Many companies believe that they can evade relevant tax risks and responsibilities if they just complete their tax deregistration before the competent tax authority discovers their tax violations or formally imposes tax penalties. However, this view is incorrect.

In fact, it is not uncommon for companies to be audited by tax authorities after their deregistration due to unsettled tax issues. If the competent tax authority finds suspicious tax activity by the company in the follow-up supervision, even if the company has completed the deregistration procedures, the competent tax authority still has the power to audit the company and make administrative penalties.

Audit Case Study:

Company A is engaged in the leasing business, incorrectly calculated and paid VAT at the rate of 3%, and under-reported its income, resulting in a cumulative underpayment of VAT and surtax of more than RMB 300,000. Company A subsequently completed its tax deregistration. When the tax authority discovered this, it issued a tax disposal decision to Shareholder B, the major shareholder of Company A, ordering B to pay the unpaid VAT and surtax and late fees according to its investment ratio.

In this case, although the tax authority confirmed Company A's tax evasion after the completion of the tax deregistration, they still had the right to order the shareholders to pay the unpaid tax.

3) Recommendations on tax deregistration in the context of digital tax supervision

Given the increased supervision of tax deregistration by the tax authorities, we suggest WFOEs to continue to pay attention to the changes in China’s tax laws and regulations, to ensure that they complete their tax deregistration in compliance with the current regulations. Our suggestions are as follows:

a) Plan and prepare in advance

WFOEs should plan a liquidation schedule and determine the relevant liquidation timeline before initiating tax deregistration procedures. The company can learn the relevant laws and regulations in advance and ensure that all financial and tax documents are prepared and ensure that all taxes payable have been filed and settled. This planning can help the company quickly complete the pre-check for tax deregistration and avoid delays in the liquidation schedule.

b) Hire a professional tax consultant

An experienced and professional tax consultant can help ensure that the entire tax deregistration process is smooth and compliant with PRC laws and regulations, and provide one-stop services to minimize tax risks that may arise from the company’s unfamiliarity of the tax deregistration process.
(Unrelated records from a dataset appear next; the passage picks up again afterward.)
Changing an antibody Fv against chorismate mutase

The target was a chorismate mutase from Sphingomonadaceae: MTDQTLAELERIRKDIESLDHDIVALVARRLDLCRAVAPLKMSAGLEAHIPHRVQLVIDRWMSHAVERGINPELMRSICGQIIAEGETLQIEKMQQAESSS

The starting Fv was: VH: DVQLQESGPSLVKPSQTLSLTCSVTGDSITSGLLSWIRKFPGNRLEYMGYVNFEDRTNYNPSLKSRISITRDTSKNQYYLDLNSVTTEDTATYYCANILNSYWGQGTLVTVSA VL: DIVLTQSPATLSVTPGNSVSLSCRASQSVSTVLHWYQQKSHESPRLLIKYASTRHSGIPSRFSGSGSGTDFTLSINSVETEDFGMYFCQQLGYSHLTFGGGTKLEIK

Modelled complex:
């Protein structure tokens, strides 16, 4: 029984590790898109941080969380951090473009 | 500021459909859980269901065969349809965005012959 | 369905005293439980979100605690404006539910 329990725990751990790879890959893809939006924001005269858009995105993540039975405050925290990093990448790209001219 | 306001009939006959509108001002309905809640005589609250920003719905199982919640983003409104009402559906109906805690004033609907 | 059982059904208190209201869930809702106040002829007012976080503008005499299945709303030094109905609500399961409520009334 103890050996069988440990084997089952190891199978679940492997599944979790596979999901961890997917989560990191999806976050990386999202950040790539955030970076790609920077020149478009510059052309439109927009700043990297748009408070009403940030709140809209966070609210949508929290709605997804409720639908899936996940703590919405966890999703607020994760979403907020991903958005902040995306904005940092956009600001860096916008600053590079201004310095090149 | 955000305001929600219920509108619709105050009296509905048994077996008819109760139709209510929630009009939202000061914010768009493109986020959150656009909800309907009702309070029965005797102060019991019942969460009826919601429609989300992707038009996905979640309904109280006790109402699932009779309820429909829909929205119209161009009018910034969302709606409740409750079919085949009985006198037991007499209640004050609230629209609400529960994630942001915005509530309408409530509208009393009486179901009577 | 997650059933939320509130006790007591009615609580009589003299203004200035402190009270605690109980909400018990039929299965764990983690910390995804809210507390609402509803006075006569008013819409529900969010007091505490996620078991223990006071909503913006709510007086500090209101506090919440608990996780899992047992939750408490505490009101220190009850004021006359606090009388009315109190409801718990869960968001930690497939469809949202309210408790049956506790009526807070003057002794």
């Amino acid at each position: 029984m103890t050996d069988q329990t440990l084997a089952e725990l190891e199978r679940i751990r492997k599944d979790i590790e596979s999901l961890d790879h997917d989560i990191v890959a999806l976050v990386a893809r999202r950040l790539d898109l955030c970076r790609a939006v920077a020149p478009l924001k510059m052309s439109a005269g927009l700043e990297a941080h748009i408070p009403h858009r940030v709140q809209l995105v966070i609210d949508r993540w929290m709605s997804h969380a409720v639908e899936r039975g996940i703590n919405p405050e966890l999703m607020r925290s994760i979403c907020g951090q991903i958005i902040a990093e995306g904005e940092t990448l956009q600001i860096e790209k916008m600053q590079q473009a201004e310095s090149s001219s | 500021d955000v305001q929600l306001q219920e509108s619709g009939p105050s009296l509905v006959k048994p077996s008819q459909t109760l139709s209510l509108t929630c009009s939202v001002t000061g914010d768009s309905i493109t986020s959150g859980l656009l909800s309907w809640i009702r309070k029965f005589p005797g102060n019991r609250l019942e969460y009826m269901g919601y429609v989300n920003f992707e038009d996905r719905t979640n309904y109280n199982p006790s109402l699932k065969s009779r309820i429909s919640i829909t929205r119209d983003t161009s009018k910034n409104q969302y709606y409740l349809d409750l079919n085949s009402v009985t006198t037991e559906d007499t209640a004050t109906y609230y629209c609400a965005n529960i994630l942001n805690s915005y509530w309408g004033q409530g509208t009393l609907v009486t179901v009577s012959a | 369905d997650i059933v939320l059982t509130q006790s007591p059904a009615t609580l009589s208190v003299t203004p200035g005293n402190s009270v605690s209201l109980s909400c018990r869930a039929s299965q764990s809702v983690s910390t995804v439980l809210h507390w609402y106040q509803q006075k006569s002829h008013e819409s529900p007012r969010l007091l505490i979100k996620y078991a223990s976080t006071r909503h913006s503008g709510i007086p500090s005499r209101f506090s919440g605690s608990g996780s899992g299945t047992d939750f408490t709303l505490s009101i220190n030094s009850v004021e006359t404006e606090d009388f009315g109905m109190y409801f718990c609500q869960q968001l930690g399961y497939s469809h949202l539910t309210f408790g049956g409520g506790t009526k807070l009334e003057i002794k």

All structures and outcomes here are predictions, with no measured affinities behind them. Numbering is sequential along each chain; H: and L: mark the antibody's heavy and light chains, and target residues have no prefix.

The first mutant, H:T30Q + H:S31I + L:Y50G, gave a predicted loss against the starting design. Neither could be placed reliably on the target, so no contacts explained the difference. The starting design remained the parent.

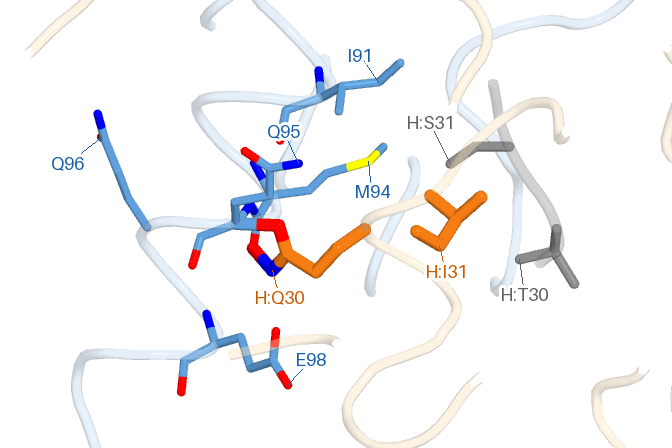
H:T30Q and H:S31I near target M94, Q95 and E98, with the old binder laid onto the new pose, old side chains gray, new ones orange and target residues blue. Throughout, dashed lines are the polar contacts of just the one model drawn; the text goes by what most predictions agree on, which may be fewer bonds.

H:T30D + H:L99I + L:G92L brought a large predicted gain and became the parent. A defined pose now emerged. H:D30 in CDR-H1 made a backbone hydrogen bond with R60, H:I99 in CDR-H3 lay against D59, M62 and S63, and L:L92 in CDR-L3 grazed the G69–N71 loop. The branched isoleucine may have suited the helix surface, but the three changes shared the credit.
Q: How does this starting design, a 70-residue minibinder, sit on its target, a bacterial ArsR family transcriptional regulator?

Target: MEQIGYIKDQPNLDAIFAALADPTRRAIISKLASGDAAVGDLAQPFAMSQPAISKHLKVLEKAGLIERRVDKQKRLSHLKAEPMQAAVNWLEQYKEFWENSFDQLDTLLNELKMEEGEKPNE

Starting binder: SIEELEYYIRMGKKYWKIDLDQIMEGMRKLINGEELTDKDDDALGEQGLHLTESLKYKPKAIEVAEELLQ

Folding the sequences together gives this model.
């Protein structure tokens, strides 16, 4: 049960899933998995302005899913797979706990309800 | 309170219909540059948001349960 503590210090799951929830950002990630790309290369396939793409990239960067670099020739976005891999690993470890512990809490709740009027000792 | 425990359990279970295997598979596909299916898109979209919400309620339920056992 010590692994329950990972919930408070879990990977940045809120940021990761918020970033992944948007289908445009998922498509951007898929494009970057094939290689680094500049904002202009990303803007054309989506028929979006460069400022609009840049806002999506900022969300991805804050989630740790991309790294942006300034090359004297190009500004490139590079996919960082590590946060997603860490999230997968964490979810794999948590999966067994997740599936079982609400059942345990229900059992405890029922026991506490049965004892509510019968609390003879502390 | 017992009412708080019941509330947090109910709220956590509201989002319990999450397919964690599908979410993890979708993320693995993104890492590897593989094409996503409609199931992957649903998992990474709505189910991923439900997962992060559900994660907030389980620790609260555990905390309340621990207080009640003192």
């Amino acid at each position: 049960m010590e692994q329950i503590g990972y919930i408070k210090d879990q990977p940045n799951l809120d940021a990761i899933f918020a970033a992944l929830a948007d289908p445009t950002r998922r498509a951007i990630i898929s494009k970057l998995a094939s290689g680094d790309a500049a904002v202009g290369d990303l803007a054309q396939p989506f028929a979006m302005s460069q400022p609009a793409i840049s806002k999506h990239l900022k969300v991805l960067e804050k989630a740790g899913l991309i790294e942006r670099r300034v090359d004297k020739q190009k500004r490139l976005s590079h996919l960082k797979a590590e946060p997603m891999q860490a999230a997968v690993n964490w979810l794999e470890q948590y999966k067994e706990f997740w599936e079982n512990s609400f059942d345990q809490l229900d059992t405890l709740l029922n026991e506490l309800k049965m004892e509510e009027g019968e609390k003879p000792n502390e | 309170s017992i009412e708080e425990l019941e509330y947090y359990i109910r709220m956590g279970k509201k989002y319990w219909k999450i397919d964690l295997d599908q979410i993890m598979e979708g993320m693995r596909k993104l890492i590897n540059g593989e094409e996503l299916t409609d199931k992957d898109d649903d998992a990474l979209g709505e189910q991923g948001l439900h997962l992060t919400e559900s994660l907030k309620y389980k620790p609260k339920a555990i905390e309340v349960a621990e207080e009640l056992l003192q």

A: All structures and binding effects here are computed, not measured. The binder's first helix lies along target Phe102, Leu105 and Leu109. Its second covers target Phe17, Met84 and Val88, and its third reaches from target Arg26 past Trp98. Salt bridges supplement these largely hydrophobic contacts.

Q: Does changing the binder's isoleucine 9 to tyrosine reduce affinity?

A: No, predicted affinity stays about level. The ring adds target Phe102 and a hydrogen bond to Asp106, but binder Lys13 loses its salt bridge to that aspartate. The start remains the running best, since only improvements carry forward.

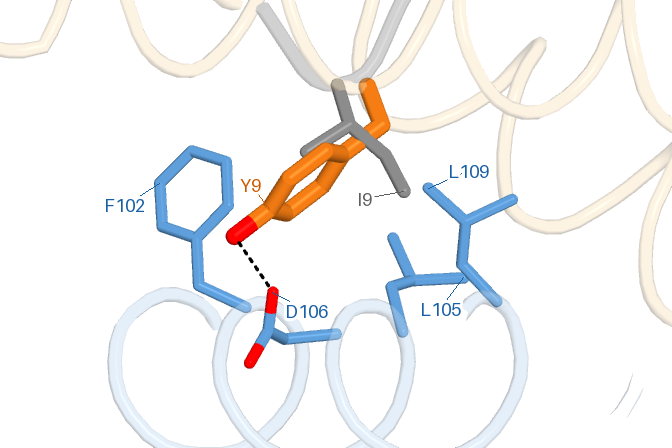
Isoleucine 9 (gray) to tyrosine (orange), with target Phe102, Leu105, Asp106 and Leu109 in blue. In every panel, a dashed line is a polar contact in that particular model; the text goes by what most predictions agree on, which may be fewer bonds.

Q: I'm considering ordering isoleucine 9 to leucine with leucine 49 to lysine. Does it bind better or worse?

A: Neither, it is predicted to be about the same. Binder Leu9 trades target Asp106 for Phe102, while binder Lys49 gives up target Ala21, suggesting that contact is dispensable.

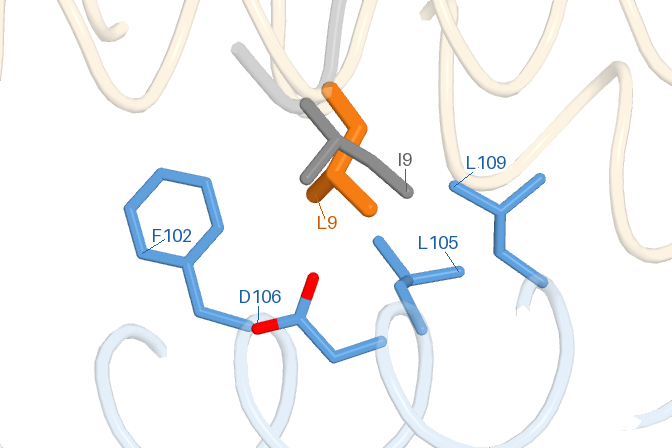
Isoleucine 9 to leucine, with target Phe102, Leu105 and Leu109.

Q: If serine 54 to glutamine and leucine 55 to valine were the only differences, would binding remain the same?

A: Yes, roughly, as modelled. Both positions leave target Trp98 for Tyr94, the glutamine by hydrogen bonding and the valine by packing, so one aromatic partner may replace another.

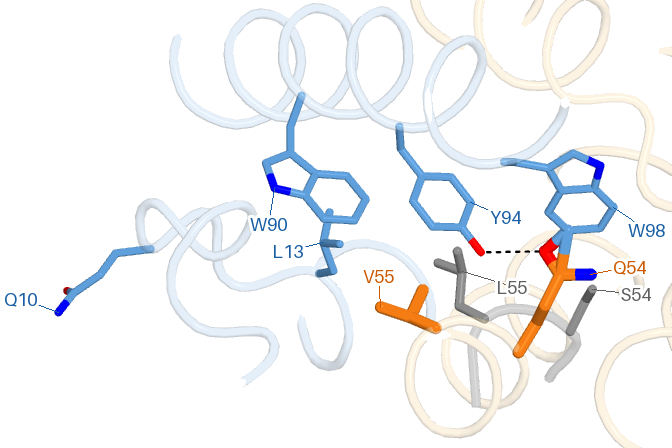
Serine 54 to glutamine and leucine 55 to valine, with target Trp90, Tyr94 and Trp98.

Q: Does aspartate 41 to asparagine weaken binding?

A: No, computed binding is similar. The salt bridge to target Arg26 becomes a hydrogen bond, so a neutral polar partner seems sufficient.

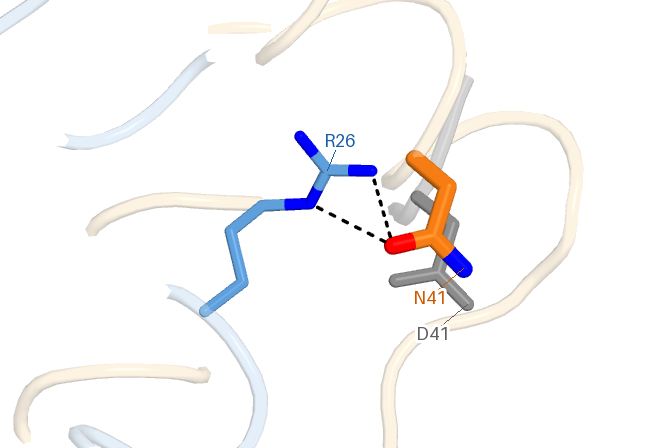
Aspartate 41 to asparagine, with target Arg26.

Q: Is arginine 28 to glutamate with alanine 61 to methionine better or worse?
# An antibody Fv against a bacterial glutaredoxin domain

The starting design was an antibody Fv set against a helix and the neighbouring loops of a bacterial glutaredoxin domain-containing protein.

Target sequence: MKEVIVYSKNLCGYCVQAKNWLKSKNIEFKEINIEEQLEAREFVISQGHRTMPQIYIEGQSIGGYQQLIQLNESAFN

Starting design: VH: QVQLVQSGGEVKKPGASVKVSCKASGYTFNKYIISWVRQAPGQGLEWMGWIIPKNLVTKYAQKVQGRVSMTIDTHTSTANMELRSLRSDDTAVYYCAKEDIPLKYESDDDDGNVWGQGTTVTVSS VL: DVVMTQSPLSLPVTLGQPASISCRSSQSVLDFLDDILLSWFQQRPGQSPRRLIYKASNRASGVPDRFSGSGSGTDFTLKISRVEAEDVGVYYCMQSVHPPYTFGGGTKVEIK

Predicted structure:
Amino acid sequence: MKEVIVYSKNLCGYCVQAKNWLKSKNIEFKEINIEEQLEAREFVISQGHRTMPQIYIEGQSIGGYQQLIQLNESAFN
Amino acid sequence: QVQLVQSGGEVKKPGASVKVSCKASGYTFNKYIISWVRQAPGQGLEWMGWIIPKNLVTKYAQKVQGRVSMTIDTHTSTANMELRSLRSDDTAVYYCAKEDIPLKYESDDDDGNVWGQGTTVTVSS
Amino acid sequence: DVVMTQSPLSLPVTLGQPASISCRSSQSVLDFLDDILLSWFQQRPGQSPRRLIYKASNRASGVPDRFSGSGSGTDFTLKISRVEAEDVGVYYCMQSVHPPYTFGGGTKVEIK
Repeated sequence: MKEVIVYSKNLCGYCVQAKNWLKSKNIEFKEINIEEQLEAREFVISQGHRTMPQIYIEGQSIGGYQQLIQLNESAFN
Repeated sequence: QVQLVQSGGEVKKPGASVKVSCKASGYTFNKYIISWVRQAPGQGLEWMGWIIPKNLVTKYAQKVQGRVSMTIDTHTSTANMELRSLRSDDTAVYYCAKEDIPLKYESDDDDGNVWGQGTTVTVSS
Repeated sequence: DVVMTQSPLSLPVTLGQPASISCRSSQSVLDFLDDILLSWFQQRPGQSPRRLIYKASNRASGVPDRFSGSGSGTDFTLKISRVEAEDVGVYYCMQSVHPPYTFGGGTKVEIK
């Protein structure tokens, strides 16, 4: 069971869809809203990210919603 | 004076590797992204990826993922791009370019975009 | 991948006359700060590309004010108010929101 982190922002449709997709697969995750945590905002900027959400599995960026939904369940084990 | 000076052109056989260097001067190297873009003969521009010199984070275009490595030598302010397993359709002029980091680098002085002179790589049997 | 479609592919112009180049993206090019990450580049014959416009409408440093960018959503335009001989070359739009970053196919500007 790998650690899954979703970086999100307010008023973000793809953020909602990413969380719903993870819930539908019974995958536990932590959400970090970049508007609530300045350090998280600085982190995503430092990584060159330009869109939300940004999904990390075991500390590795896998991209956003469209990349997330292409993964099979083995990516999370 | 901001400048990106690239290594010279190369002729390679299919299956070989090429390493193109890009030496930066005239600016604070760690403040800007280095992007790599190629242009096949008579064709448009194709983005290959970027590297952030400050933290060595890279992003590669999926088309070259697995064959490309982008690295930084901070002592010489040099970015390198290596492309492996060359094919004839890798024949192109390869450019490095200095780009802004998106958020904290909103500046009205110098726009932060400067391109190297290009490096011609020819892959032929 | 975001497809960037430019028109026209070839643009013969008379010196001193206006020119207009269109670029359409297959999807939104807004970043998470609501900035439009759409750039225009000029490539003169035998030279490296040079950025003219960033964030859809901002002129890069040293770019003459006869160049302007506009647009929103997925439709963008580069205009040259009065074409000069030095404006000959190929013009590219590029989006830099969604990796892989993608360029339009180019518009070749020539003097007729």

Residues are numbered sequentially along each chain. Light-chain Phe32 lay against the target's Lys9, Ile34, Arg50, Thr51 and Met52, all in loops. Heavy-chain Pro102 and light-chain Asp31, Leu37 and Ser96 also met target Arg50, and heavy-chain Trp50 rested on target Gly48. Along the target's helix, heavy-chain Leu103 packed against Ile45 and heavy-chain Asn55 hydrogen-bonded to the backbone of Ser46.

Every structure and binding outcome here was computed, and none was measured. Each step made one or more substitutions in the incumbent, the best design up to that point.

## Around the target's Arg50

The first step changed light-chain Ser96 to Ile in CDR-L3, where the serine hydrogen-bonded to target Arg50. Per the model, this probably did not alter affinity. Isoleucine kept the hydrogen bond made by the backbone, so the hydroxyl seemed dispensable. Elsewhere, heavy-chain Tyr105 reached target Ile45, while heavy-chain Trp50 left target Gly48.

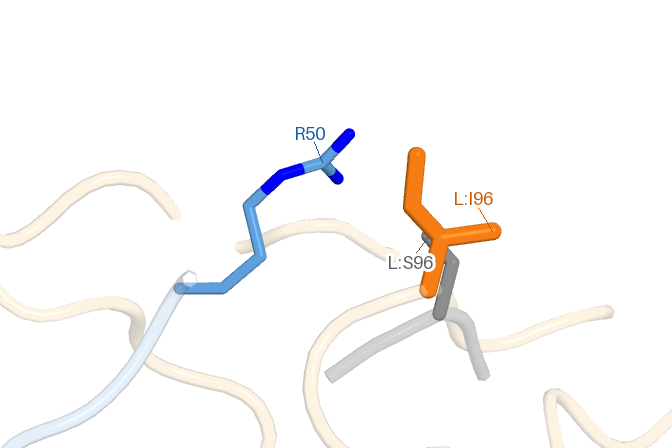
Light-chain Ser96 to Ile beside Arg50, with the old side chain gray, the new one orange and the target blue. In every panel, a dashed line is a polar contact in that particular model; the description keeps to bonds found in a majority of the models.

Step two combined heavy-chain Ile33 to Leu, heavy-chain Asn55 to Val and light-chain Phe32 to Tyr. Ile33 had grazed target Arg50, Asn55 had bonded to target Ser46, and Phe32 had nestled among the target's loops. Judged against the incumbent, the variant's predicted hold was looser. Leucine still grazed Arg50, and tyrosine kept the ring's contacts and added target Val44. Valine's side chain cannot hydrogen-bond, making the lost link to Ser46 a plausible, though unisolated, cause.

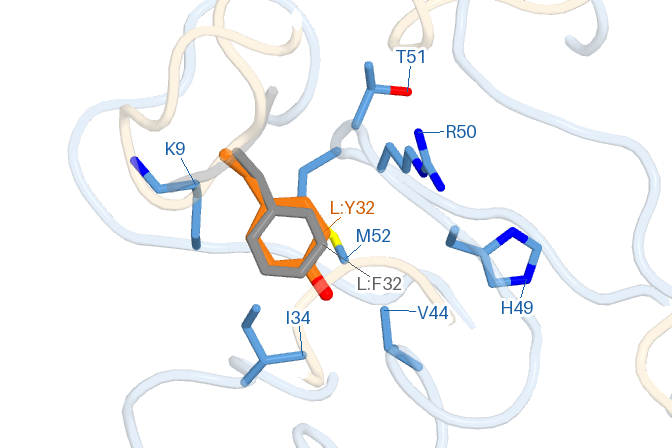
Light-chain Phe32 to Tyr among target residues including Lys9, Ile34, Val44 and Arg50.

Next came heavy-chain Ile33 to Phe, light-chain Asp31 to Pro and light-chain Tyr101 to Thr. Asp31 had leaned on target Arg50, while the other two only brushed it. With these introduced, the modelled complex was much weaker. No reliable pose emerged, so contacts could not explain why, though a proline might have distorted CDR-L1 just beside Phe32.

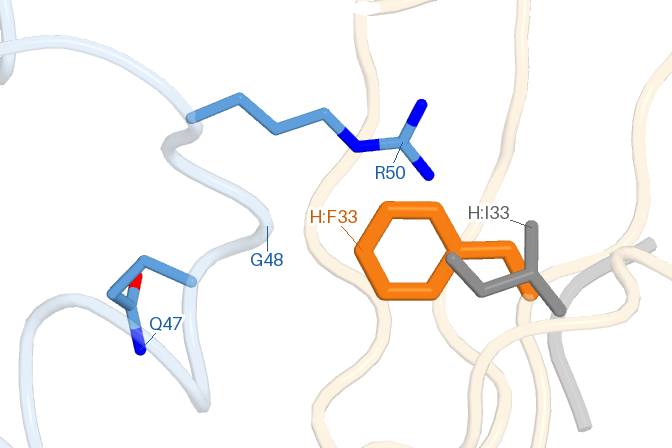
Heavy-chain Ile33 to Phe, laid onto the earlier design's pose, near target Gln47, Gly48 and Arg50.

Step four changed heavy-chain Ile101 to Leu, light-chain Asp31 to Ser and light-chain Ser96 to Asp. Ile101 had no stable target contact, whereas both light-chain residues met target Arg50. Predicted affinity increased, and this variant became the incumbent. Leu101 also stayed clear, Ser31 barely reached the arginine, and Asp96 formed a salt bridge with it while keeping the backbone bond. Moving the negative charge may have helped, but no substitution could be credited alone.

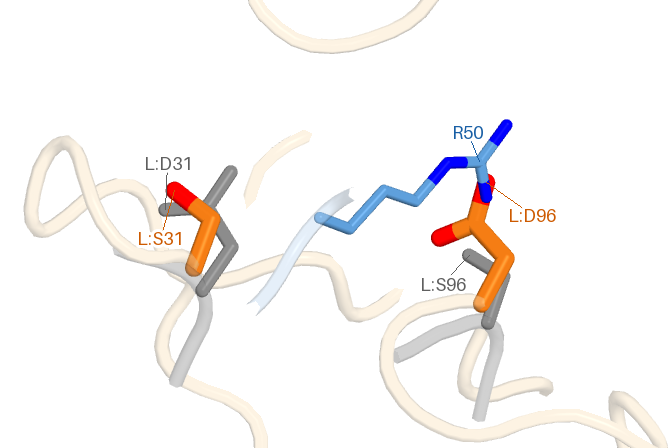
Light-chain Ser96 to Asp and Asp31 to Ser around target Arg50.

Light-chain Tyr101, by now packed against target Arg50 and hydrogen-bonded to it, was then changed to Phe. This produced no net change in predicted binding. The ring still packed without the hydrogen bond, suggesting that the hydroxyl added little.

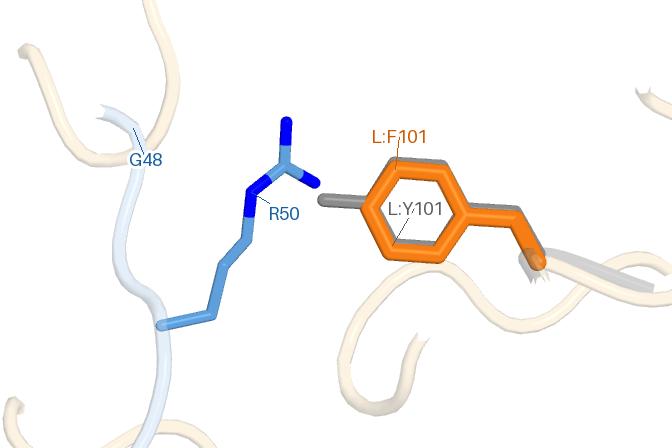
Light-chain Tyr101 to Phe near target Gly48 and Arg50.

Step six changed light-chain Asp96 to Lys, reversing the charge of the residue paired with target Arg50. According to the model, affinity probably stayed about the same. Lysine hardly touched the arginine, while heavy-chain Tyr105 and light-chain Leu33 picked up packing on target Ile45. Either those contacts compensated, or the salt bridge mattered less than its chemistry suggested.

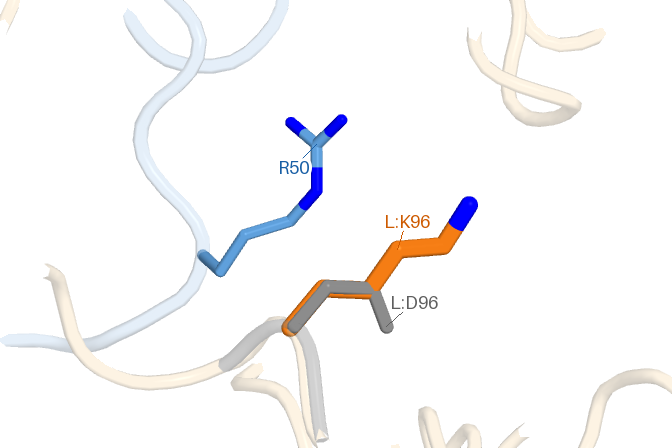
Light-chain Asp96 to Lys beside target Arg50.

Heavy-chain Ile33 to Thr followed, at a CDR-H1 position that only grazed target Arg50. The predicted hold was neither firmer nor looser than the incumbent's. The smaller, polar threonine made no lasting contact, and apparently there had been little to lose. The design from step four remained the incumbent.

c) Stay in communication with the competent tax authority

Consider assigning or appointing a liquidator in-charge to maintain communication with the competent tax authority to understand their position and attitude towards tax deregistration and obtain the latest tax policies. This will go a long way to quickly solve any questions and problems that arise during the tax deregistration process.

Conclusion

Tax deregistration is the most important step in shutting down a WFOE. This process requires compliance with complex laws and regulations, as well as multi-step tax deregistration. Through careful preliminary planning, guidance from a professional tax consultant team, and effective communication with the competent tax authority, WFOEs can more efficiently deal with the challenges and difficulties they face, avoid penalties, and ensure compliance with tax laws to minimize tax and legal risks during tax deregistration.